TASK BRIEF
Every line from the start of the listing below through the line that contains "How can a binder" is to be reproduced word for word.

DATASET RECORDS

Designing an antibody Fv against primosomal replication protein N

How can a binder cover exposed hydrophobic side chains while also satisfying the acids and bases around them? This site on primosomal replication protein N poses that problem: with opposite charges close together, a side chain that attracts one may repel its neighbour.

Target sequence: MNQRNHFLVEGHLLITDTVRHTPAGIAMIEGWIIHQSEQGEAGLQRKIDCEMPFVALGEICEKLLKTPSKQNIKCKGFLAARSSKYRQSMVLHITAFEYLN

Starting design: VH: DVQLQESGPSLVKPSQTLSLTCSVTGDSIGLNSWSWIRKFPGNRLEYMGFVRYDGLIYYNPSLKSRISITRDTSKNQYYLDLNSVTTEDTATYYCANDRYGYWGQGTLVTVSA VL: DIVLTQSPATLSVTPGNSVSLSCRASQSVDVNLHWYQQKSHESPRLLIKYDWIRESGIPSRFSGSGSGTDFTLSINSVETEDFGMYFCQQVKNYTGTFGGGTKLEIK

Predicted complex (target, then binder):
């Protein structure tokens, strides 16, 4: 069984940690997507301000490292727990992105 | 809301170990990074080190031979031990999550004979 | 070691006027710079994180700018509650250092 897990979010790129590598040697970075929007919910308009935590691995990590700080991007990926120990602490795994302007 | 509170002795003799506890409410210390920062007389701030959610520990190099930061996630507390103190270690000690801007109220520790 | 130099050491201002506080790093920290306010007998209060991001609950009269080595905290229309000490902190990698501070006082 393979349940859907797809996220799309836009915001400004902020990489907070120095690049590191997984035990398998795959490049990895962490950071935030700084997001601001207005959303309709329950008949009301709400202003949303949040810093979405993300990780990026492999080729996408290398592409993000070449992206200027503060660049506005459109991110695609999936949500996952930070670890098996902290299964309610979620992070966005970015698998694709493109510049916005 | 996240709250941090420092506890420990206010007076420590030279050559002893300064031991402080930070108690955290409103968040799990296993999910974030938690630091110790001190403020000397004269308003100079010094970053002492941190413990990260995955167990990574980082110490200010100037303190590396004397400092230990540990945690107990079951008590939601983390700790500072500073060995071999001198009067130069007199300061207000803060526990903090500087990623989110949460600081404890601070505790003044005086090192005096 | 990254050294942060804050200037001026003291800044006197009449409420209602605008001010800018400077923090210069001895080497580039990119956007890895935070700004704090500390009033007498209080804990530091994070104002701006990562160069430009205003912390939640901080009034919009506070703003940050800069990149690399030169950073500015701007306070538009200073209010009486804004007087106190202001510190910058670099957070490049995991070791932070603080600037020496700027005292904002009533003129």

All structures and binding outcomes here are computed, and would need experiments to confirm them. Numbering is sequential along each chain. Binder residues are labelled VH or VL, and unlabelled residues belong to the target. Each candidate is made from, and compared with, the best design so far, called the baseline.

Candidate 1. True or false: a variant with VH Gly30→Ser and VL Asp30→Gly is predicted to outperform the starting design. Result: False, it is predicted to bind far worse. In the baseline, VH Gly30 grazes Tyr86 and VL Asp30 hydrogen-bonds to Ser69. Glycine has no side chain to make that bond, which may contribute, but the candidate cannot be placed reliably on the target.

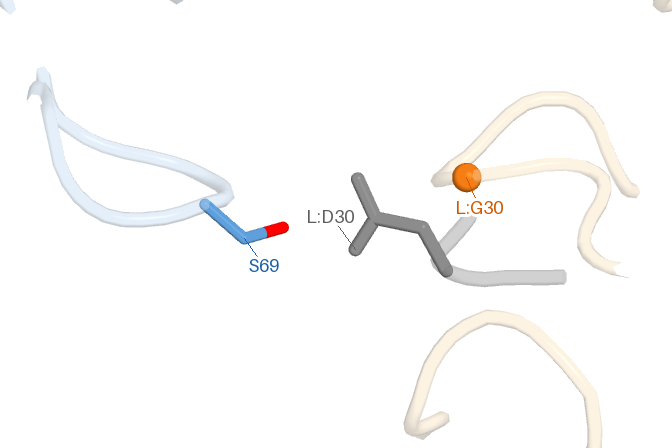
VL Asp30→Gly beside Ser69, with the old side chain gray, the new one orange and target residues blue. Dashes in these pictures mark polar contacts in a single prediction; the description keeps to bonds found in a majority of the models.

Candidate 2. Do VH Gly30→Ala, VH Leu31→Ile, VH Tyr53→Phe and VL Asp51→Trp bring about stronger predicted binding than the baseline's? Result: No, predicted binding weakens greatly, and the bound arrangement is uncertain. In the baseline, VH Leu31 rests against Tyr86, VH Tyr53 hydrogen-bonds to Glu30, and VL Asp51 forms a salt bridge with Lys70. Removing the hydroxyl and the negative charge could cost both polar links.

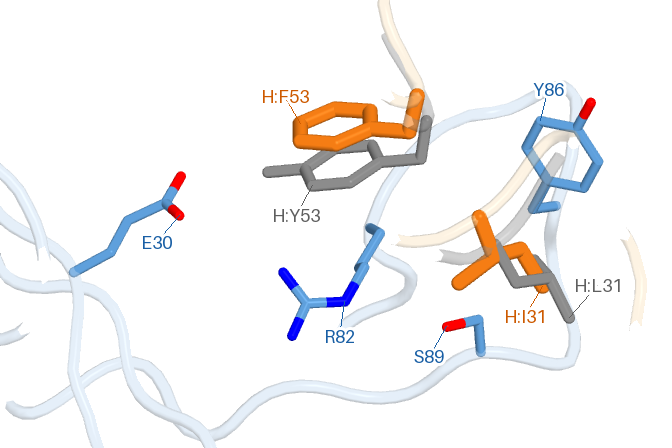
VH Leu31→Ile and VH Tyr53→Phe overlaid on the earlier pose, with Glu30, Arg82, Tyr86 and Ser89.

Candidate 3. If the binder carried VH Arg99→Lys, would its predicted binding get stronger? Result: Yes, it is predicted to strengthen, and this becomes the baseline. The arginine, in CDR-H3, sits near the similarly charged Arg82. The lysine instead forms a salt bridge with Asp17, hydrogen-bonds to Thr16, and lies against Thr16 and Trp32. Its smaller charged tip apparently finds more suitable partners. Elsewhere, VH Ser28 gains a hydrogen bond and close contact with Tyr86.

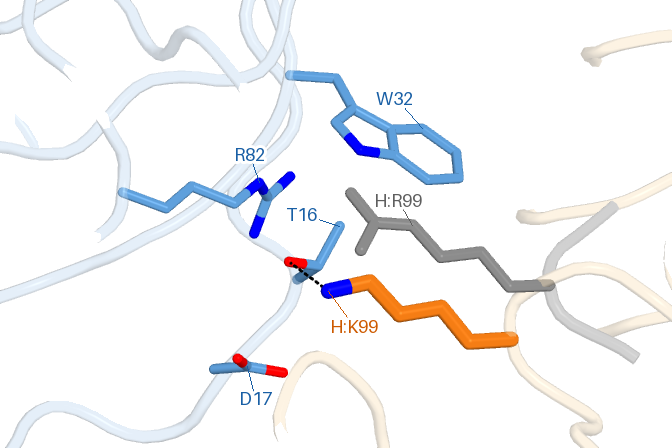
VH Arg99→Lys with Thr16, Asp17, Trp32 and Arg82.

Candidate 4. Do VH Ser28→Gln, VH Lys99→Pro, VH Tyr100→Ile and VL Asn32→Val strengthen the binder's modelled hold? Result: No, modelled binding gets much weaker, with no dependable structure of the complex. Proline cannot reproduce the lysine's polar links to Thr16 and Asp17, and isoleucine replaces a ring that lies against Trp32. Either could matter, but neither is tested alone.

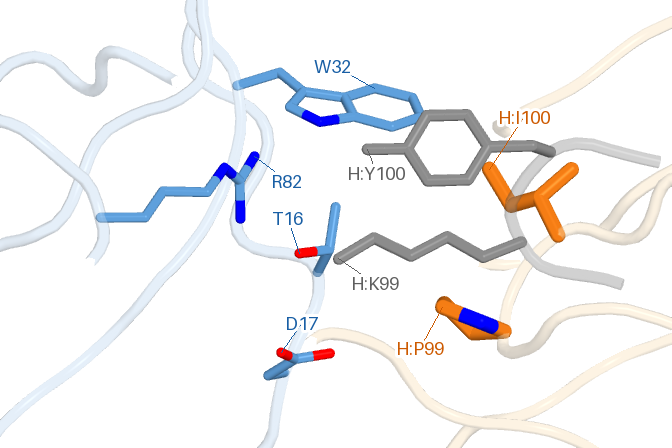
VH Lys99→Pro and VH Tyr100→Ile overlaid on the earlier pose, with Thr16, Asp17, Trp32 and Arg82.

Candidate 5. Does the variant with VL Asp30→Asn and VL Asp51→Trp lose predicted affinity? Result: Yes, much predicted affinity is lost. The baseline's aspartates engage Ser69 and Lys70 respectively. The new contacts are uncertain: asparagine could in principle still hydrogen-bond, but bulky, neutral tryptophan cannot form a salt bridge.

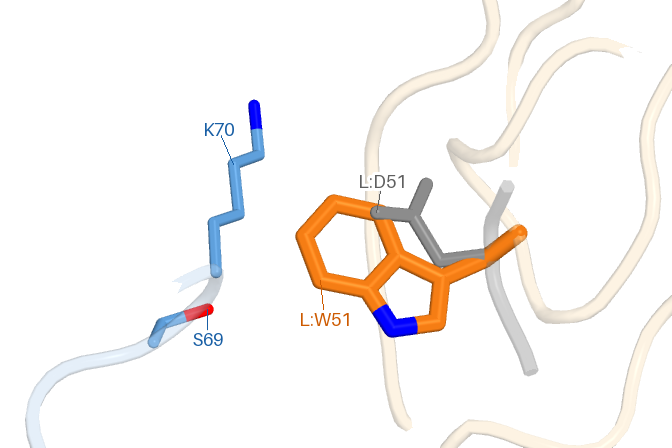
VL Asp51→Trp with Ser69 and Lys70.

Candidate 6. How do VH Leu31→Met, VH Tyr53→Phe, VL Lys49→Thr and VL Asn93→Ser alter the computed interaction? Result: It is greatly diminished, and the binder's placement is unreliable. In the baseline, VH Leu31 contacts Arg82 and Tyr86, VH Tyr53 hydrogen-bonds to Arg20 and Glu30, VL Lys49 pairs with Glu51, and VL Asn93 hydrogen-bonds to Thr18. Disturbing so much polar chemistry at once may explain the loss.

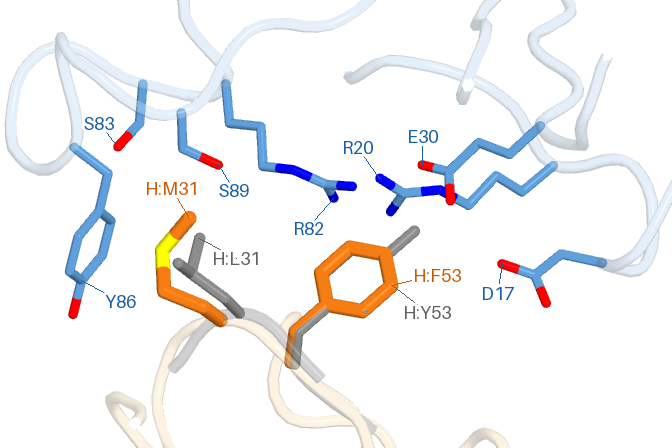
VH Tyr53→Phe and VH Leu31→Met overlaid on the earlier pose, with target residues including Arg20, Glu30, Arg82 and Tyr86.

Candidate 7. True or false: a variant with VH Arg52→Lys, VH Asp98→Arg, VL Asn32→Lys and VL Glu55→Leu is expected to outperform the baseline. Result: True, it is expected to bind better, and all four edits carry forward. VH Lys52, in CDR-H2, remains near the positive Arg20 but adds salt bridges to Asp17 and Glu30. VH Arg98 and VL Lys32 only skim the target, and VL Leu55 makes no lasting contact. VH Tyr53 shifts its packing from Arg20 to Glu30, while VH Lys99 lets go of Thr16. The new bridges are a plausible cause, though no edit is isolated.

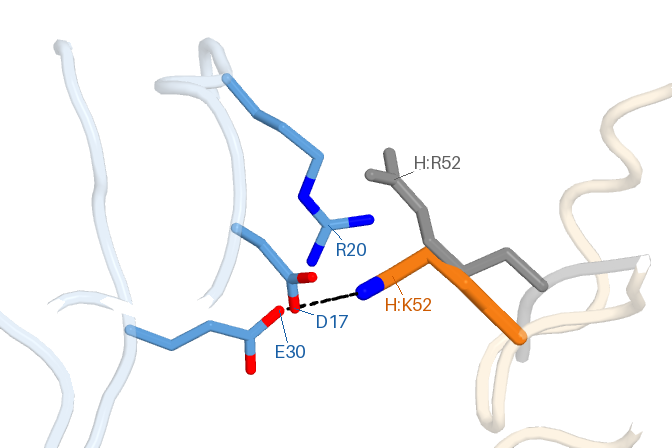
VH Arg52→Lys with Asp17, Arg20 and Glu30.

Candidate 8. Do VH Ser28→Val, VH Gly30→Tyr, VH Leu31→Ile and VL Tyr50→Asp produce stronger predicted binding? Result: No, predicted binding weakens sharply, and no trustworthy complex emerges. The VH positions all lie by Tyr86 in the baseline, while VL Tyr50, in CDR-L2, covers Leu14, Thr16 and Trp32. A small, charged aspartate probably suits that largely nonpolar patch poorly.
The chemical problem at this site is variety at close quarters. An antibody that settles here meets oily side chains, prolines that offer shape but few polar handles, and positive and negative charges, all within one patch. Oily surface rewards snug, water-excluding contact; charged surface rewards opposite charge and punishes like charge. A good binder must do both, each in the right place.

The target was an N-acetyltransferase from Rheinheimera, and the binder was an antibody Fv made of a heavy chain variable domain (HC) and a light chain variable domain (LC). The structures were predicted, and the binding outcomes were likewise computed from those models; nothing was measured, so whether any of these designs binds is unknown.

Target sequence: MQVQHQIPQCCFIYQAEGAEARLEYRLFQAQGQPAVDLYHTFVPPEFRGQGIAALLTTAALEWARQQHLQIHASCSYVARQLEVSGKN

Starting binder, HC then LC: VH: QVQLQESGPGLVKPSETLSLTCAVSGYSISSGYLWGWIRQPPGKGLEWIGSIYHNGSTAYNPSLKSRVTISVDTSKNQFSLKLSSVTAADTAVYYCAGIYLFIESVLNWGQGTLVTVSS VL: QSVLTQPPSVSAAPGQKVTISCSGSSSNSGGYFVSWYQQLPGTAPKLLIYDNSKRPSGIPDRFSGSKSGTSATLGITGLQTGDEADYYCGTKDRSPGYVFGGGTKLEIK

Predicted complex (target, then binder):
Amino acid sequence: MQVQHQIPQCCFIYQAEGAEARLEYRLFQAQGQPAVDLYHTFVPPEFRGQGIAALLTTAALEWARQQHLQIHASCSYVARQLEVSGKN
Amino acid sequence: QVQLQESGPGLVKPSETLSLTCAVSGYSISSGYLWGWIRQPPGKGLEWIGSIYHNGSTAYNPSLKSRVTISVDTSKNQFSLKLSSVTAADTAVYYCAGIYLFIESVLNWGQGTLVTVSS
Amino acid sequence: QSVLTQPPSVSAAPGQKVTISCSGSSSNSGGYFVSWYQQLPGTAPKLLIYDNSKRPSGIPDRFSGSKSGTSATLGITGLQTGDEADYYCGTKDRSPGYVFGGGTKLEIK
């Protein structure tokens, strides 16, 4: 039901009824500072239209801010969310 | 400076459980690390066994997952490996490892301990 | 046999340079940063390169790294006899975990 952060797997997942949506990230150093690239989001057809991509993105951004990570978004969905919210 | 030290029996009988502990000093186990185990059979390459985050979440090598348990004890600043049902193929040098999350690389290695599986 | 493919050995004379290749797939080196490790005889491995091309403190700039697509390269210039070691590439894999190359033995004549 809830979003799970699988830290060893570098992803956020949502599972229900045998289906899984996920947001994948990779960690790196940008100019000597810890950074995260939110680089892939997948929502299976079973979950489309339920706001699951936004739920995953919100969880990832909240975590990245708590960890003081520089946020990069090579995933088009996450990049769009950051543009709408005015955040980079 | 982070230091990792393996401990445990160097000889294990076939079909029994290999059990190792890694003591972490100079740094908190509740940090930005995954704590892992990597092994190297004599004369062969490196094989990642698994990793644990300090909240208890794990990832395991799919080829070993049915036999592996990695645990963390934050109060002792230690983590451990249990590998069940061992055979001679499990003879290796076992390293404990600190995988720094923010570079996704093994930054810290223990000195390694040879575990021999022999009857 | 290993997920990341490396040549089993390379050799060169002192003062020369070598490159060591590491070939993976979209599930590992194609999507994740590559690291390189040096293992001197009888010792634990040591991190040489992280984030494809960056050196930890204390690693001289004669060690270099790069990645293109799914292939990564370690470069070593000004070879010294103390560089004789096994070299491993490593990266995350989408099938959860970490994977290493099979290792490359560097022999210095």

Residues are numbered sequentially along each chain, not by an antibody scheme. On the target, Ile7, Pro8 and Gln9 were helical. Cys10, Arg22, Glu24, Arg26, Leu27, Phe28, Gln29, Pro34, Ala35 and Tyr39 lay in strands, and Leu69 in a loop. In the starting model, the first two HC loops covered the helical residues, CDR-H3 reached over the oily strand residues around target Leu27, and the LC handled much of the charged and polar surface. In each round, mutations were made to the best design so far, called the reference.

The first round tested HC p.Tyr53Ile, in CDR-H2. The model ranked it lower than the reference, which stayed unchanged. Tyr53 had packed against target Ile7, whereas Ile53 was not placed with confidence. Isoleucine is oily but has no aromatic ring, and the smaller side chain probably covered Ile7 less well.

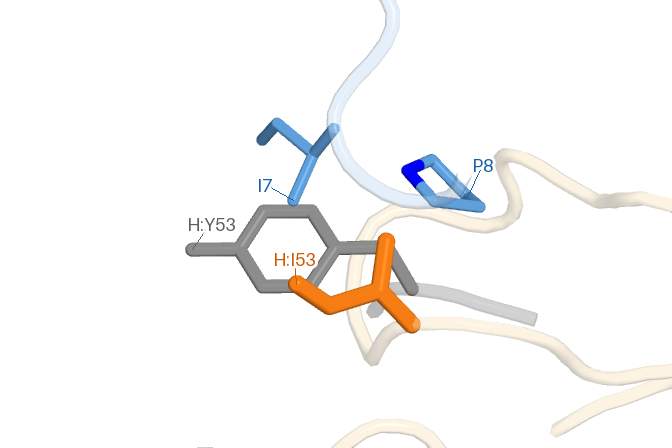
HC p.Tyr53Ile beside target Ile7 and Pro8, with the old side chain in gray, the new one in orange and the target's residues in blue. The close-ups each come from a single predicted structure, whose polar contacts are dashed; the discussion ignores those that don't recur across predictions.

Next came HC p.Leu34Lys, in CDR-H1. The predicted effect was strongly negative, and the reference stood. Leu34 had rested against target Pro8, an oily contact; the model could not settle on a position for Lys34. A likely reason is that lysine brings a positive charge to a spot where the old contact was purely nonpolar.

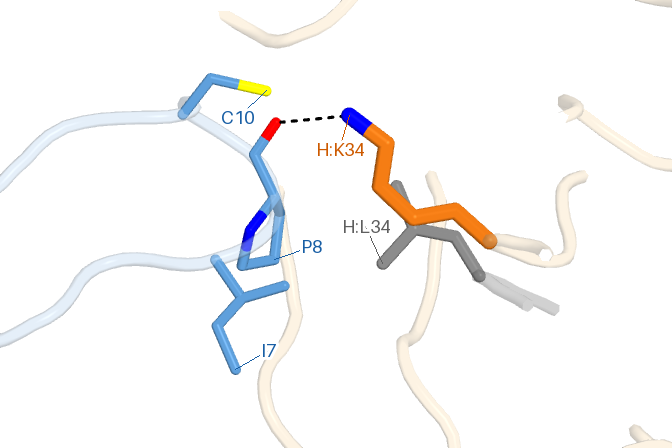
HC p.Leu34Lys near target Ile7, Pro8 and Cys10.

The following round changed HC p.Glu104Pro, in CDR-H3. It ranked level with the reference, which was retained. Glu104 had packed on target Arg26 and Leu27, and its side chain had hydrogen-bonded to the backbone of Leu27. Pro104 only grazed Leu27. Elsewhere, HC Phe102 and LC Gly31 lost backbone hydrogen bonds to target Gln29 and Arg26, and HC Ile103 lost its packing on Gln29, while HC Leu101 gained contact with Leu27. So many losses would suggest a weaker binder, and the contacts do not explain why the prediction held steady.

SOLUTION
Designing an antibody Fv against primosomal replication protein N

How can a binder cover exposed hydrophobic side chains while also satisfying the acids and bases around them? This site on primosomal replication protein N poses that problem: with opposite charges close together, a side chain that attracts one may repel its neighbour.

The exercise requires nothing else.